Data records:
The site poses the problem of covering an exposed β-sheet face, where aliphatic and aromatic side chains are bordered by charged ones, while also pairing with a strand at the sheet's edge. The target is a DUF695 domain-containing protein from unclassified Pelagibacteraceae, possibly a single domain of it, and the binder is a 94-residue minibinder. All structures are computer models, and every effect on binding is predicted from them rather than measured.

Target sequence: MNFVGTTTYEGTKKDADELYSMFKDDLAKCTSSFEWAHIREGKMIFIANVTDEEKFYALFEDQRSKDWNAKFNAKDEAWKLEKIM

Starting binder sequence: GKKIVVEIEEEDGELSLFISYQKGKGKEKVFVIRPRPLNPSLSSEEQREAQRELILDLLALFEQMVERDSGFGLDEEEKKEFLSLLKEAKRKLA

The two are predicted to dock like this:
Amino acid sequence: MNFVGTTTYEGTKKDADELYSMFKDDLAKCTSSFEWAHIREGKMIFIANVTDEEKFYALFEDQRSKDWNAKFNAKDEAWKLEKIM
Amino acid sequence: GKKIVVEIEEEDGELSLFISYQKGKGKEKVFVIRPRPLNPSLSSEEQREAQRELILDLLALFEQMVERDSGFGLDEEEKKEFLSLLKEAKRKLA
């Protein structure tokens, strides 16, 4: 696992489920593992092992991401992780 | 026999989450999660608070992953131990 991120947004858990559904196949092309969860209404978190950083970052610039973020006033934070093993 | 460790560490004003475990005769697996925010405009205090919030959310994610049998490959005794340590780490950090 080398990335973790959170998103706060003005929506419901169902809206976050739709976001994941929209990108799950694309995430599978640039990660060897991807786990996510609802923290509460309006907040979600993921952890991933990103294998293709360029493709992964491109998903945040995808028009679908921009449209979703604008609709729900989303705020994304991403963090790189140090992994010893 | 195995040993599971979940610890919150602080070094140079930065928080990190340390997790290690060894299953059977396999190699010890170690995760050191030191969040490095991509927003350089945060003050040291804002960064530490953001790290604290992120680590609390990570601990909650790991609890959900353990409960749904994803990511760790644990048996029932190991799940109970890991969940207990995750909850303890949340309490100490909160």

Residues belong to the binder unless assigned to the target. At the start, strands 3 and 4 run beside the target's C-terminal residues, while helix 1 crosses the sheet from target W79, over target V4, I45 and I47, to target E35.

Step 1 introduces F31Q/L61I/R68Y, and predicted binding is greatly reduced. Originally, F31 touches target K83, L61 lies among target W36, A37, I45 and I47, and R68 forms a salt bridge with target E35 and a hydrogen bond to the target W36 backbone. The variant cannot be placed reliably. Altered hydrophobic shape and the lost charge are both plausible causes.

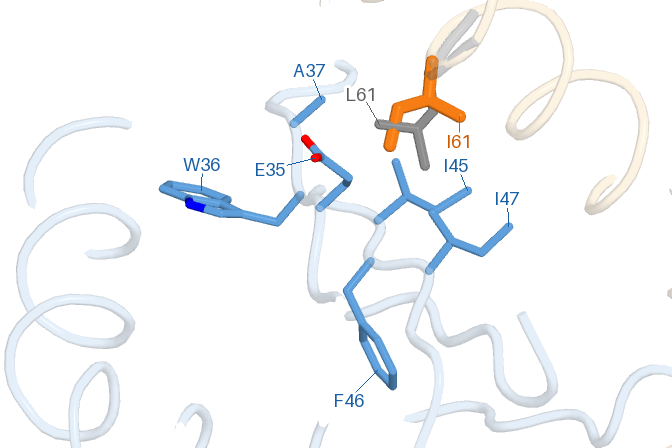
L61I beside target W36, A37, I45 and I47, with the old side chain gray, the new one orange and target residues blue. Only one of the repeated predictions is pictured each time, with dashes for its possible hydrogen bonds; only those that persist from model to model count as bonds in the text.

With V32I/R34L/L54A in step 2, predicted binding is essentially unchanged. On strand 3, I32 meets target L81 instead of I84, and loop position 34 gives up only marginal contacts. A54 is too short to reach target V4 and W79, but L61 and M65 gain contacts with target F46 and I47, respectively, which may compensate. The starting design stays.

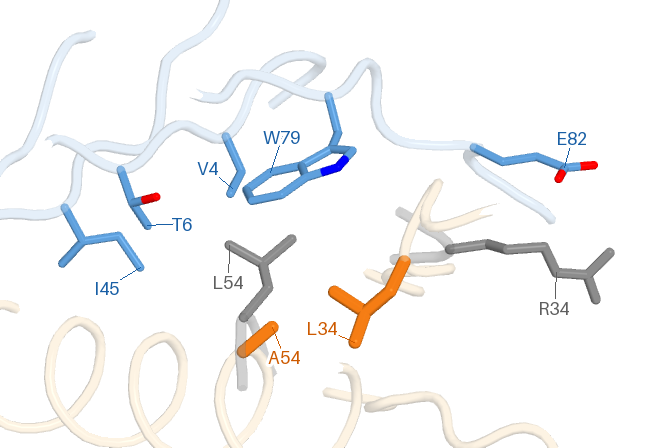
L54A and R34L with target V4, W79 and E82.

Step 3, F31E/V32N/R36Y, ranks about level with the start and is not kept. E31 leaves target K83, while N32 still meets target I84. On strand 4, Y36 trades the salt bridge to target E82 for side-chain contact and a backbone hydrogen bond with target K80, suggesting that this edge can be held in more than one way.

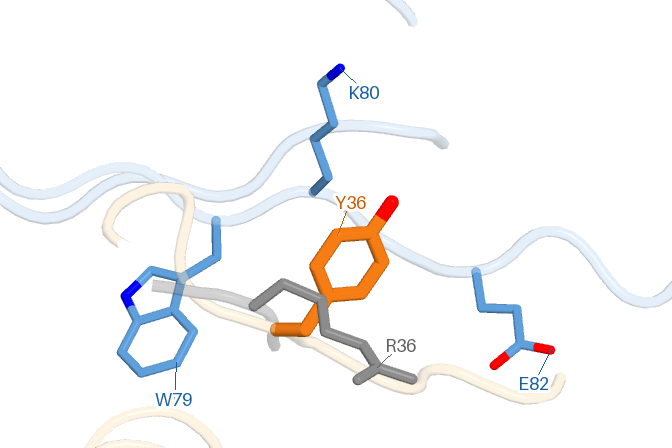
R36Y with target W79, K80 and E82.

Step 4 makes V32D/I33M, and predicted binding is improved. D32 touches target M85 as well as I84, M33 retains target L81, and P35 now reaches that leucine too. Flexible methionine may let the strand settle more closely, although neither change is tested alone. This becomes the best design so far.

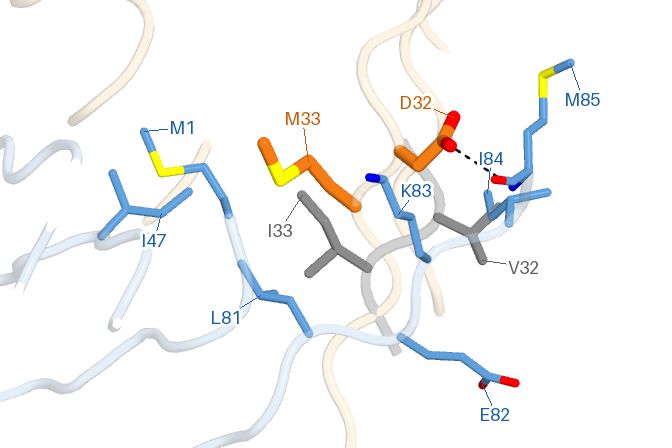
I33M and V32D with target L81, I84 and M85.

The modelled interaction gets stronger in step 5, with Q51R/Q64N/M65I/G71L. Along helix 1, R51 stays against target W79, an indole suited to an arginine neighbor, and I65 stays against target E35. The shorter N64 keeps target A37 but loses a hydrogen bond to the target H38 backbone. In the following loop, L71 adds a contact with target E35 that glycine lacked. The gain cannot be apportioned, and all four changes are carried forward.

- [YOUR ASSIGNMENT]
From the entries above, select each line containing the string "MNFVGTTTYEGTKKDADELYSMFKDDLAKCTSSFEWAHIREGKMIFIANVTDEEKFYALFEDQRSKDWNAKFNAKDEAWKLEKIM".

- [RESULT]
Target sequence: MNFVGTTTYEGTKKDADELYSMFKDDLAKCTSSFEWAHIREGKMIFIANVTDEEKFYALFEDQRSKDWNAKFNAKDEAWKLEKIM
Amino acid sequence: MNFVGTTTYEGTKKDADELYSMFKDDLAKCTSSFEWAHIREGKMIFIANVTDEEKFYALFEDQRSKDWNAKFNAKDEAWKLEKIM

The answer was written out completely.